▶ Task to complete
Bring together copies of the lines in the data below that contain the word "sequence".

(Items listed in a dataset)
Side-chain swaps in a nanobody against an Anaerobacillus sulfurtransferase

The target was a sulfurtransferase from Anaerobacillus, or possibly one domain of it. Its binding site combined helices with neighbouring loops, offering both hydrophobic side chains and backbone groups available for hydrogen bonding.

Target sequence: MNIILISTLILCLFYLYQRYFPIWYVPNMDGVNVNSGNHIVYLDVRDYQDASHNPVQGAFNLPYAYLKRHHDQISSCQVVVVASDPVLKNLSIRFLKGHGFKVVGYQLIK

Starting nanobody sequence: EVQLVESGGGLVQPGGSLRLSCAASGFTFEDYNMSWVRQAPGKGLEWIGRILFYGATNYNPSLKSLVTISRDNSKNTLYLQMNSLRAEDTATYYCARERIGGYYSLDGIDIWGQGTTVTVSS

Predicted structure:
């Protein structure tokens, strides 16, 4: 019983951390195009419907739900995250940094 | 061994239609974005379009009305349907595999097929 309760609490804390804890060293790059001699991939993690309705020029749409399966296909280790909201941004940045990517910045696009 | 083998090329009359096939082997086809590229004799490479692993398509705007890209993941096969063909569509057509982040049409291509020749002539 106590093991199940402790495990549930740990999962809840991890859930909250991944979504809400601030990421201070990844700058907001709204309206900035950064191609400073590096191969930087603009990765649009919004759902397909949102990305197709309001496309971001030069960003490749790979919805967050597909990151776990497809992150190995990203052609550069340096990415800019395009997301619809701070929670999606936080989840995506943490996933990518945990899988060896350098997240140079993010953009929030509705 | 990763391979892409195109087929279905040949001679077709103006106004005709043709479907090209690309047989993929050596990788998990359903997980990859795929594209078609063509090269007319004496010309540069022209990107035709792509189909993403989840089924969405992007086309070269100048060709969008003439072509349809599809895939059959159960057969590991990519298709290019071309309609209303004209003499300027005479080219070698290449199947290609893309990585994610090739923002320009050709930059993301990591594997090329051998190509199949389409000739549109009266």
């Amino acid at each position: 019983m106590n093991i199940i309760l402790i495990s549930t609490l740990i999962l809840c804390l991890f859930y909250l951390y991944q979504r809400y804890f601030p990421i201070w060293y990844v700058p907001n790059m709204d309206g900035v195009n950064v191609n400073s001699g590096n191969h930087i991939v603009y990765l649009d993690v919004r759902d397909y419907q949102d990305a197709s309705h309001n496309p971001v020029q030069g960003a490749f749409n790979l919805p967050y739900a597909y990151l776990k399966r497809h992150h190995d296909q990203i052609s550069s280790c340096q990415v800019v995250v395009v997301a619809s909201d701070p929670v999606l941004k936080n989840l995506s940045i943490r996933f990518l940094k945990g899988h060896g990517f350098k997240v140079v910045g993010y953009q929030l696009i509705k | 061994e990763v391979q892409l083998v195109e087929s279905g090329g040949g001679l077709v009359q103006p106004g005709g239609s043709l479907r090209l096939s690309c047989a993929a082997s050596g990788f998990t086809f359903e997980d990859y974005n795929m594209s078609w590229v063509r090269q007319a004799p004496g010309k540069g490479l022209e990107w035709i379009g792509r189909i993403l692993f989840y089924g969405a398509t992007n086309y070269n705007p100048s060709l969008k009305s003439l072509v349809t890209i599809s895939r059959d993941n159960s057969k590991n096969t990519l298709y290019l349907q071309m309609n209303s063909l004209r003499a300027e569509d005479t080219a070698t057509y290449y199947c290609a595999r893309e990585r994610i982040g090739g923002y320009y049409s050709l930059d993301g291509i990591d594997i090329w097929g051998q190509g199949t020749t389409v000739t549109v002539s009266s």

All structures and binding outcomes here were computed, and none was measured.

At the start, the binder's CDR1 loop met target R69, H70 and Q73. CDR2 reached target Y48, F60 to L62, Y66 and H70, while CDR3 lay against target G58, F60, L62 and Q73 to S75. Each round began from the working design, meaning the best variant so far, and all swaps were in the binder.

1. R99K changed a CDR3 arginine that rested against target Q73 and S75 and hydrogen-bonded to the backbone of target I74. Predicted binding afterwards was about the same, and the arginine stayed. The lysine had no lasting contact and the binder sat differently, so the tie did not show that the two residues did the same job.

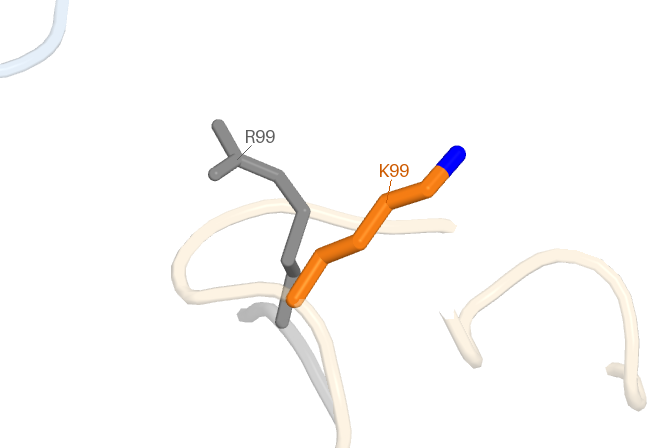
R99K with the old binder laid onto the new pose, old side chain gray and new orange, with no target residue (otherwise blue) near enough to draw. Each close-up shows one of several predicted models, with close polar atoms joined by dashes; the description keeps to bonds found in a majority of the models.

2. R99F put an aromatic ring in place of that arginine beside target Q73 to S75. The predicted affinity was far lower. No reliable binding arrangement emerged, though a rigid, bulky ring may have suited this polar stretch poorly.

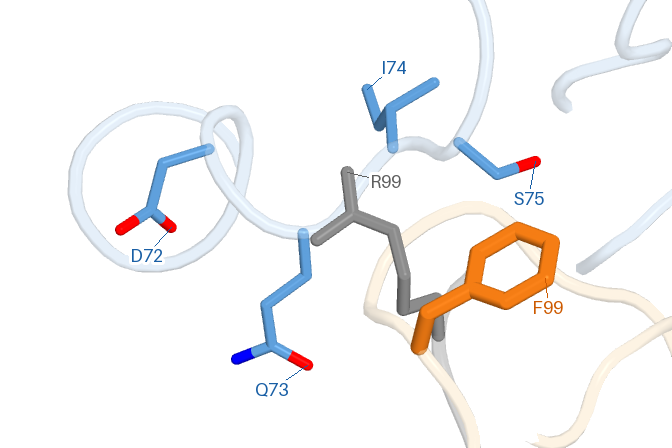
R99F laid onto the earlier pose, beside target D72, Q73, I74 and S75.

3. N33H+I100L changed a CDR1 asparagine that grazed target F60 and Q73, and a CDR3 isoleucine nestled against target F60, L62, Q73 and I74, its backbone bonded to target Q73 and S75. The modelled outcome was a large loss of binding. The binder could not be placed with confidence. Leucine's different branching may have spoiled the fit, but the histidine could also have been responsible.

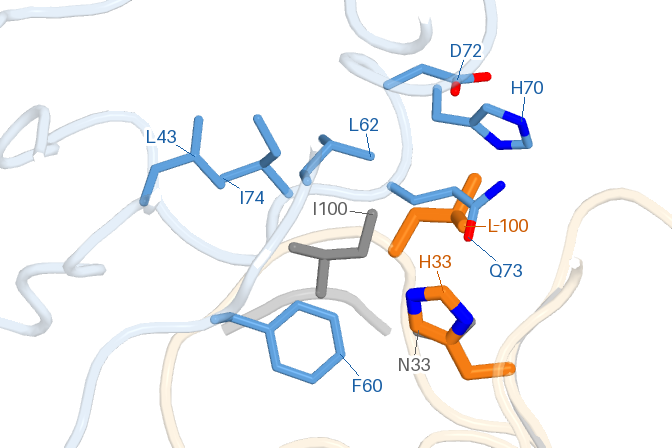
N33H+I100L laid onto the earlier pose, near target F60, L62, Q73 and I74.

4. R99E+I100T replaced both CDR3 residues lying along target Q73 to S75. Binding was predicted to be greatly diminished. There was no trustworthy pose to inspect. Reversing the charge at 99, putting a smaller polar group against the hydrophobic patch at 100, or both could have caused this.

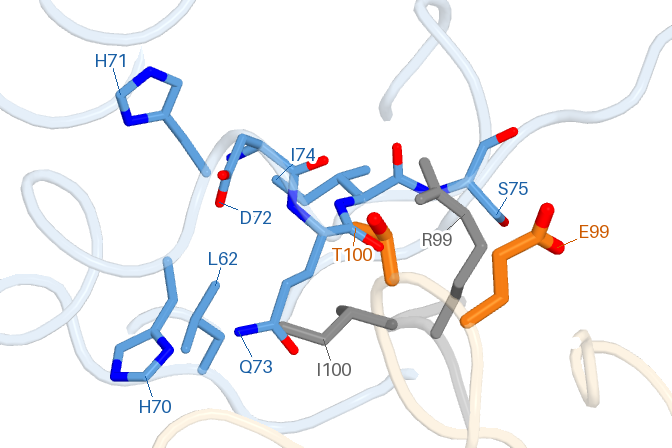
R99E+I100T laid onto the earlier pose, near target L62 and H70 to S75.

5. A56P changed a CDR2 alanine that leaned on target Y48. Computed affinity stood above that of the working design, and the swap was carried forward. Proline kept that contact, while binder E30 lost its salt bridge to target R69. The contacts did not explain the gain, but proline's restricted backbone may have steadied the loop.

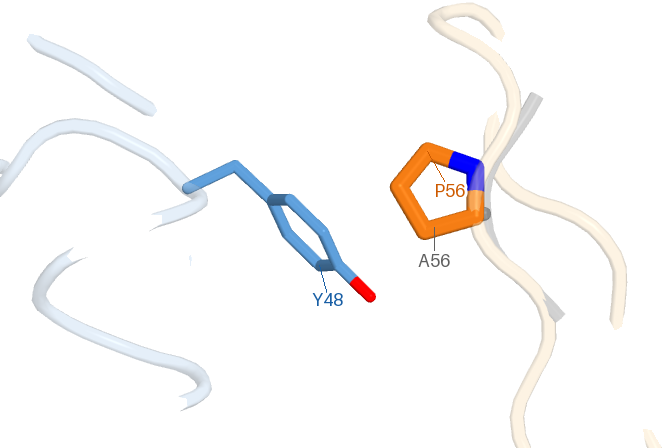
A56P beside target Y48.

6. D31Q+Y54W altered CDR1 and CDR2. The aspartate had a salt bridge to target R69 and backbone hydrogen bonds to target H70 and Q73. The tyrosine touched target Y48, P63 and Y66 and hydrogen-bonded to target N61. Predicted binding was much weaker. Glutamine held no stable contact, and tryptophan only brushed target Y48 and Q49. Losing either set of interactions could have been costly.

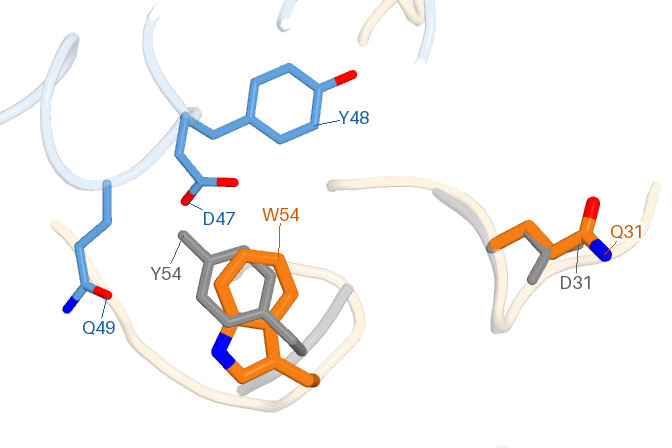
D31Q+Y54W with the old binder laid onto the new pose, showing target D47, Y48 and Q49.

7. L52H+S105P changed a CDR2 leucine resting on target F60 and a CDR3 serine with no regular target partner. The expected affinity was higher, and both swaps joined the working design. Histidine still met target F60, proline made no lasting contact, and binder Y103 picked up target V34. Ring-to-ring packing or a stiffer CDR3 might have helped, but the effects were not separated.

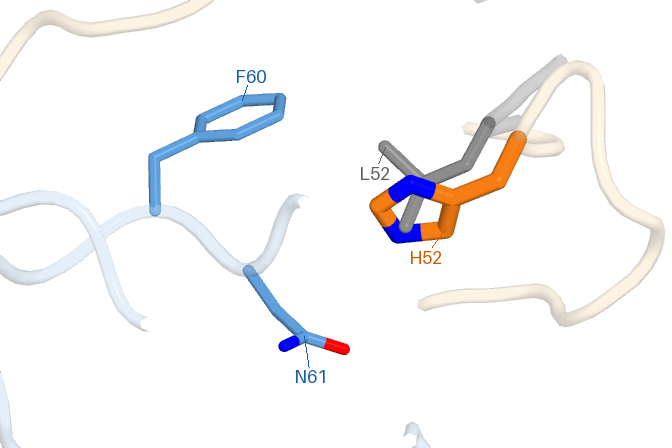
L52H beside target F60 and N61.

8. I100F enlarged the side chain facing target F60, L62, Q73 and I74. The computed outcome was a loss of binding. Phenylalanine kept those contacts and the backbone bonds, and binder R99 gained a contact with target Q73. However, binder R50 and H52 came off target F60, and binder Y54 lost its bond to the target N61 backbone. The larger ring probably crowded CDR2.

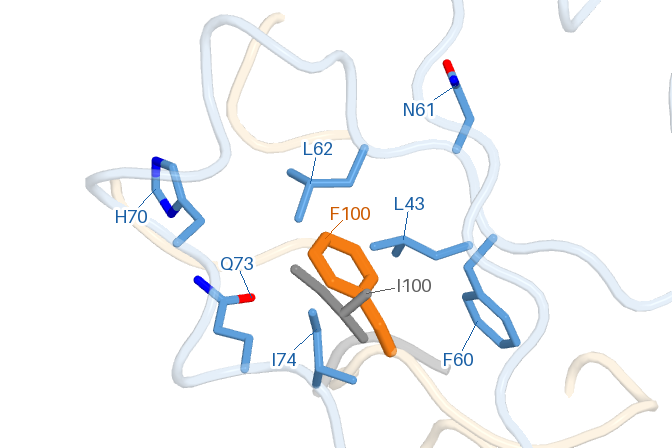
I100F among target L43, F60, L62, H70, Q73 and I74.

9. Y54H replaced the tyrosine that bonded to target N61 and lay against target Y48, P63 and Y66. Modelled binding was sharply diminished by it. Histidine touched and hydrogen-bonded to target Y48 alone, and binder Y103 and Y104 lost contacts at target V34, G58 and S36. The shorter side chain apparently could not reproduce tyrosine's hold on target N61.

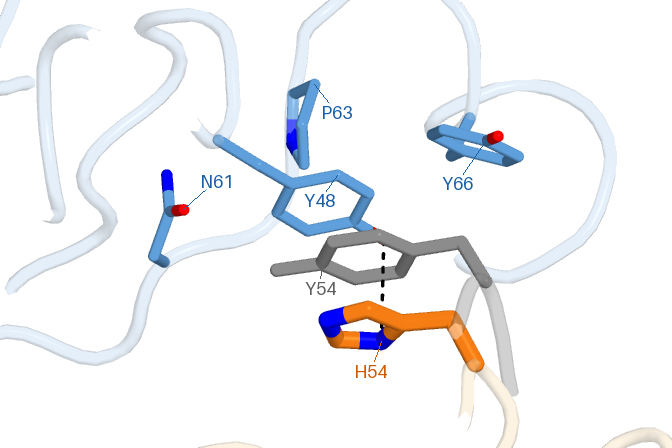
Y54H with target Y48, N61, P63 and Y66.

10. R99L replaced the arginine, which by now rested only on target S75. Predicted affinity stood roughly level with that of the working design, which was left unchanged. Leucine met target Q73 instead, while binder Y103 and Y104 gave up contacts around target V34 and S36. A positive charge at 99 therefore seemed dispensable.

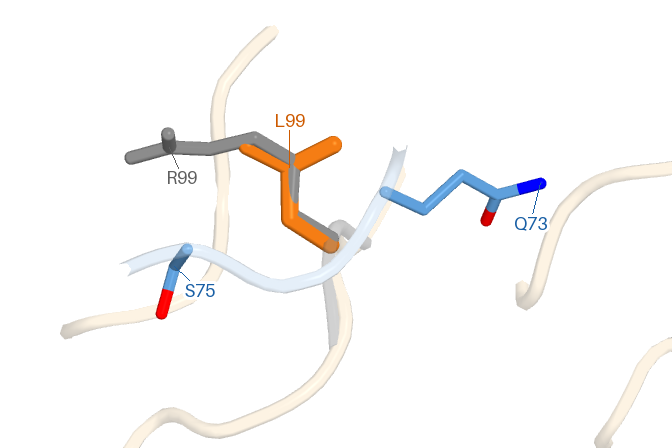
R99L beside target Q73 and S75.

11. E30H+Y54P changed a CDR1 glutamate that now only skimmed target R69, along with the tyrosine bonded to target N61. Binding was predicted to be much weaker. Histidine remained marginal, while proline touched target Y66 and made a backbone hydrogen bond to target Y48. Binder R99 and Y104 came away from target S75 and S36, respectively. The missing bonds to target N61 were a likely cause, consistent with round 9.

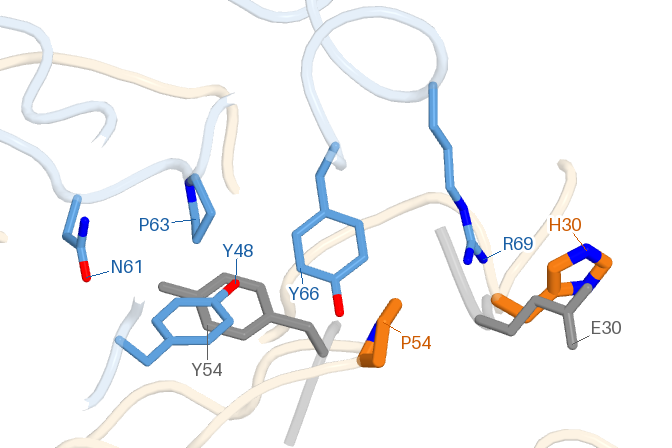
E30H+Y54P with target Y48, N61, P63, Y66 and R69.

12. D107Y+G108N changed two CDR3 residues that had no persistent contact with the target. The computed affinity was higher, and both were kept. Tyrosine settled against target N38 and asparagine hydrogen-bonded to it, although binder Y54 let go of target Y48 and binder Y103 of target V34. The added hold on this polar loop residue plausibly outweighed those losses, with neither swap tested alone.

▶ Output below
Target sequence: MNIILISTLILCLFYLYQRYFPIWYVPNMDGVNVNSGNHIVYLDVRDYQDASHNPVQGAFNLPYAYLKRHHDQISSCQVVVVASDPVLKNLSIRFLKGHGFKVVGYQLIK
Starting nanobody sequence: EVQLVESGGGLVQPGGSLRLSCAASGFTFEDYNMSWVRQAPGKGLEWIGRILFYGATNYNPSLKSLVTISRDNSKNTLYLQMNSLRAEDTATYYCARERIGGYYSLDGIDIWGQGTTVTVSS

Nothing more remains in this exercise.